Hydrogen peroxide (H202) is a promising environmentally friendly fuel for the future, as it can be cleanly made from water and oxygen using solar energy. This process, however, presents many challenges and has not yet been optimised for commercial-scale operations.
To overcome the current limitations of hydrogen peroxide production, a team of XJTLU researchers modified the materials used for the process and reported increased fuel production. This new finding, published in the journal Energy Advances, could help the solar fuel become a viable option for large-scale energy use.
Hydrogen peroxide can be stored as a liquid and therefore transported more conveniently and safely than another potential renewable fuel option – compressed hydrogen. However, the commercial production of hydrogen peroxide is currently hazardous and energy-consuming.

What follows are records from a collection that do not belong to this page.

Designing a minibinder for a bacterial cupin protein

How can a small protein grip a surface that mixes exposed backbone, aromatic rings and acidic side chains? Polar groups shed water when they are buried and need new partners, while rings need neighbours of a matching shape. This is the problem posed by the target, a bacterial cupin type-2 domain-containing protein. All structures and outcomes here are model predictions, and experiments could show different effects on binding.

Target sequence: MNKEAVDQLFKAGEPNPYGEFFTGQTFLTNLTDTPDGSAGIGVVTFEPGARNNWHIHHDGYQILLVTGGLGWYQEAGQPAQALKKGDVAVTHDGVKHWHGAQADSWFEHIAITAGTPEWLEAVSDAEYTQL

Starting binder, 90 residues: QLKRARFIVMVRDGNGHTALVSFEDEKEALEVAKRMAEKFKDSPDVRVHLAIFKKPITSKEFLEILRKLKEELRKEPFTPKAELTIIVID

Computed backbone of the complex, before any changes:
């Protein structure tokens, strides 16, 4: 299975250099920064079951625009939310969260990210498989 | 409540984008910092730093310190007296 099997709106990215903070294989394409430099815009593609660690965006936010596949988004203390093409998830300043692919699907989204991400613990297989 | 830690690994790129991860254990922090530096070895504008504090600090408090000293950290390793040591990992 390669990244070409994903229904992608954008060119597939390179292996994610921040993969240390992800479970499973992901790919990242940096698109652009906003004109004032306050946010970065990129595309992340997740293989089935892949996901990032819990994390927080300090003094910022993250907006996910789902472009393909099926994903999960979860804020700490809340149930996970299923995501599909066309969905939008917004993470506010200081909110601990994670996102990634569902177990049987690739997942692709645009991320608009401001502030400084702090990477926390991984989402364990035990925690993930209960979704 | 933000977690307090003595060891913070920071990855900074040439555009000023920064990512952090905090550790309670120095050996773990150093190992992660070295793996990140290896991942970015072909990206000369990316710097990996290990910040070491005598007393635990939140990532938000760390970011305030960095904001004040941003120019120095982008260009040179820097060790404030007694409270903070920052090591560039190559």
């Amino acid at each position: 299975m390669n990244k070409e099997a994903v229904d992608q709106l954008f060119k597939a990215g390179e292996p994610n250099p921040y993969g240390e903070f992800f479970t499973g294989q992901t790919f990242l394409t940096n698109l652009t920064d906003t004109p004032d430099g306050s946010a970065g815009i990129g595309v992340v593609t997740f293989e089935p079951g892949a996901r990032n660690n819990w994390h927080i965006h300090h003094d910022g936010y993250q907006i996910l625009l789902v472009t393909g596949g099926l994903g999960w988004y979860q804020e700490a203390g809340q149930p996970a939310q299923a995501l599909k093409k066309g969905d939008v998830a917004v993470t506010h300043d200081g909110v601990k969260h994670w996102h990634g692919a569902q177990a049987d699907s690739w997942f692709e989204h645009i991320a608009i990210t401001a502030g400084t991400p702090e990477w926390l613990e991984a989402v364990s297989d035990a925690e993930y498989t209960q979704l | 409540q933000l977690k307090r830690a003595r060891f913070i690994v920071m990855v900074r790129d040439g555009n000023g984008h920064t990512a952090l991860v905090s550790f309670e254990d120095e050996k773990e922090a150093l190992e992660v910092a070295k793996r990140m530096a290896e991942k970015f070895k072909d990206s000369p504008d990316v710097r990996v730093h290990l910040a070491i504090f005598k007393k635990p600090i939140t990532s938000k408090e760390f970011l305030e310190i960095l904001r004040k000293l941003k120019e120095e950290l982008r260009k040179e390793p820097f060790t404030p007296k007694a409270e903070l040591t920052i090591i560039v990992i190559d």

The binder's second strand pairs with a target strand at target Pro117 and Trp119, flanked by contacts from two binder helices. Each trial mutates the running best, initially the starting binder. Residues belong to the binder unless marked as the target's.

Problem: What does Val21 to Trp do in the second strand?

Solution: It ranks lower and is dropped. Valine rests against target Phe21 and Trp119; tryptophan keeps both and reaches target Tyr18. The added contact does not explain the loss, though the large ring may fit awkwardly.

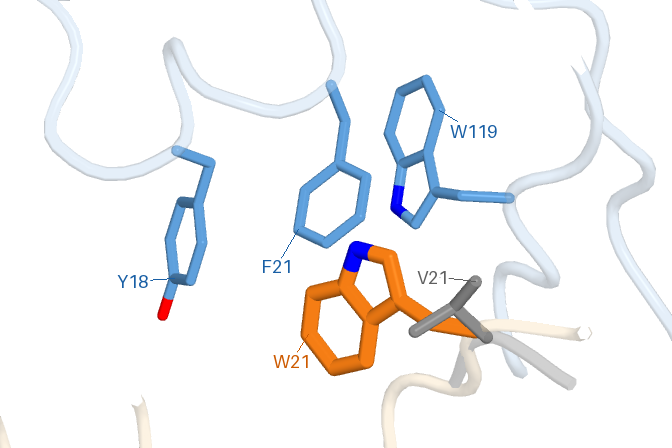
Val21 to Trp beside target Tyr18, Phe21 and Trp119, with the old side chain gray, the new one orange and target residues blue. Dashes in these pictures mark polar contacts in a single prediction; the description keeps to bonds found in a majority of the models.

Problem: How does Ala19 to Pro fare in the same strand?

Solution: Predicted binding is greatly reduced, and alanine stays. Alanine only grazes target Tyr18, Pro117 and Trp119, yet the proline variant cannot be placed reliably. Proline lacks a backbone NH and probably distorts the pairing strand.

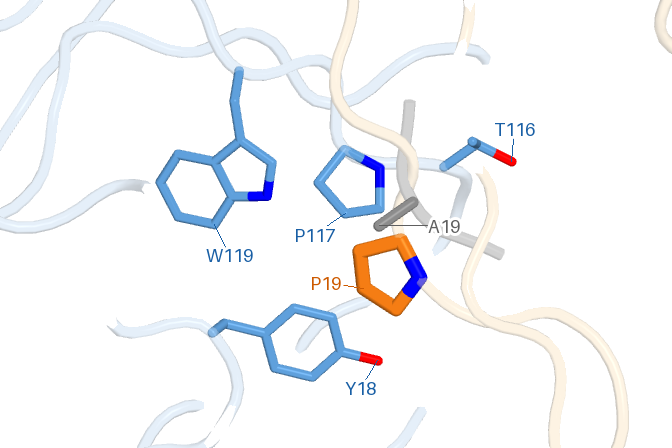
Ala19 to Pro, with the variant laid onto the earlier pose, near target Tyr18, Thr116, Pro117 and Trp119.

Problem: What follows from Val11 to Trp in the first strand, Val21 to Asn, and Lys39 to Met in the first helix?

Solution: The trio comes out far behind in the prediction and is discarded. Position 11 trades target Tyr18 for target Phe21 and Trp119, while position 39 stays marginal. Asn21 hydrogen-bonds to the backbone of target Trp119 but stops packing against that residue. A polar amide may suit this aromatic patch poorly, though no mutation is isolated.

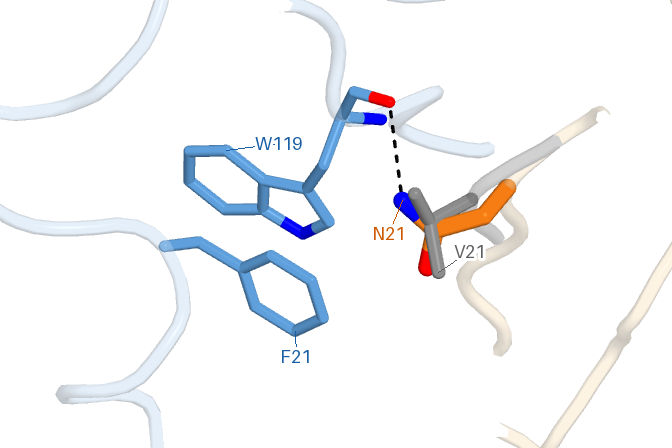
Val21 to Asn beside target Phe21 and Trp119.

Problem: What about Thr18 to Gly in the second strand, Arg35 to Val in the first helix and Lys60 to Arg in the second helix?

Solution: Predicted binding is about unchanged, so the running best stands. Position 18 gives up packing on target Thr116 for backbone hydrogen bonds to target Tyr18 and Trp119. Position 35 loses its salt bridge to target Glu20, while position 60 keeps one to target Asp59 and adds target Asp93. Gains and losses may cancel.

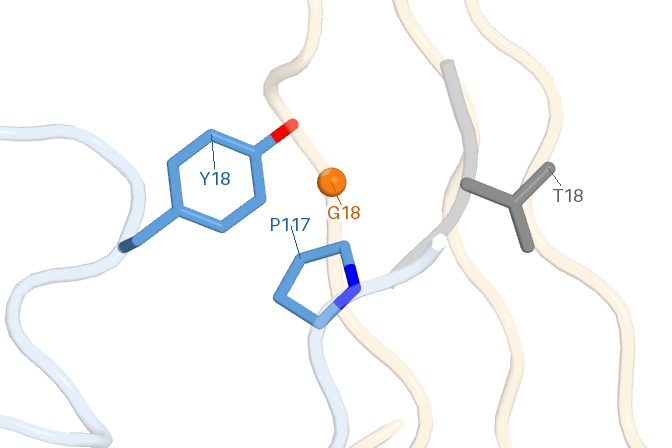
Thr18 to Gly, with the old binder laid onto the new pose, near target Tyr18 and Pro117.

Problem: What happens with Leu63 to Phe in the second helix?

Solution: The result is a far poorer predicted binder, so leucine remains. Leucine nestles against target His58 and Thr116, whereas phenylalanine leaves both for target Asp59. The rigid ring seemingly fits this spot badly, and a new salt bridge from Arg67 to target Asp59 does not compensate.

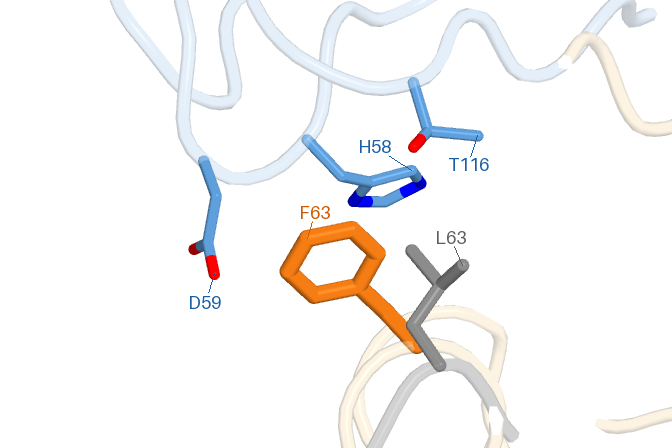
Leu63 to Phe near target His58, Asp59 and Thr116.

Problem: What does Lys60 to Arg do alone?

Using solar energy to create hydrogen peroxide is a much safer and cleaner method, yet for this reaction to occur, a photocatalyst is needed. A photocatalyst has to do two jobs: first absorb light, then utilise the energy from light to cause a chemical reaction that converts water and oxygen to hydrogen peroxide. Usually, a single material is not good at both, so materials are combined to optimise this process.
A new approach
This combination of materials is the focus of the recent study by the XJTLU researchers.
The group managed to incorporate organic substances into the material niobate – a layered metal oxide – upon heating. This modification of niobate increased photocatalysis and production of hydrogen peroxide. It is the first time this has been done in the development of a stable photocatalyst for hydrogen peroxide and is an important advance in creating cleaner fuels for the future.
Dr Graham Dawson, who led the study, says: “Our next steps will be to use this method – organic modification of layered metal oxides – and expand the range of materials tested and properties. We will also further investigate the modification process from a fundamental perspective to try and improve the long-term stability and large-scale production and use.”
Dr Graham Dawson
About the researchers
Dr Luona Zhang, first author of the paper, received an MRes in Advanced Chemical Sciences from XJTLU with Distinction. She has obtained a full scholarship to Emory University on a Women in Science scholarship to pursue her PhD.
Dr Graham Dawson, corresponding author of the paper, is an Associate Professor in XJTLU’s Department of Chemistry.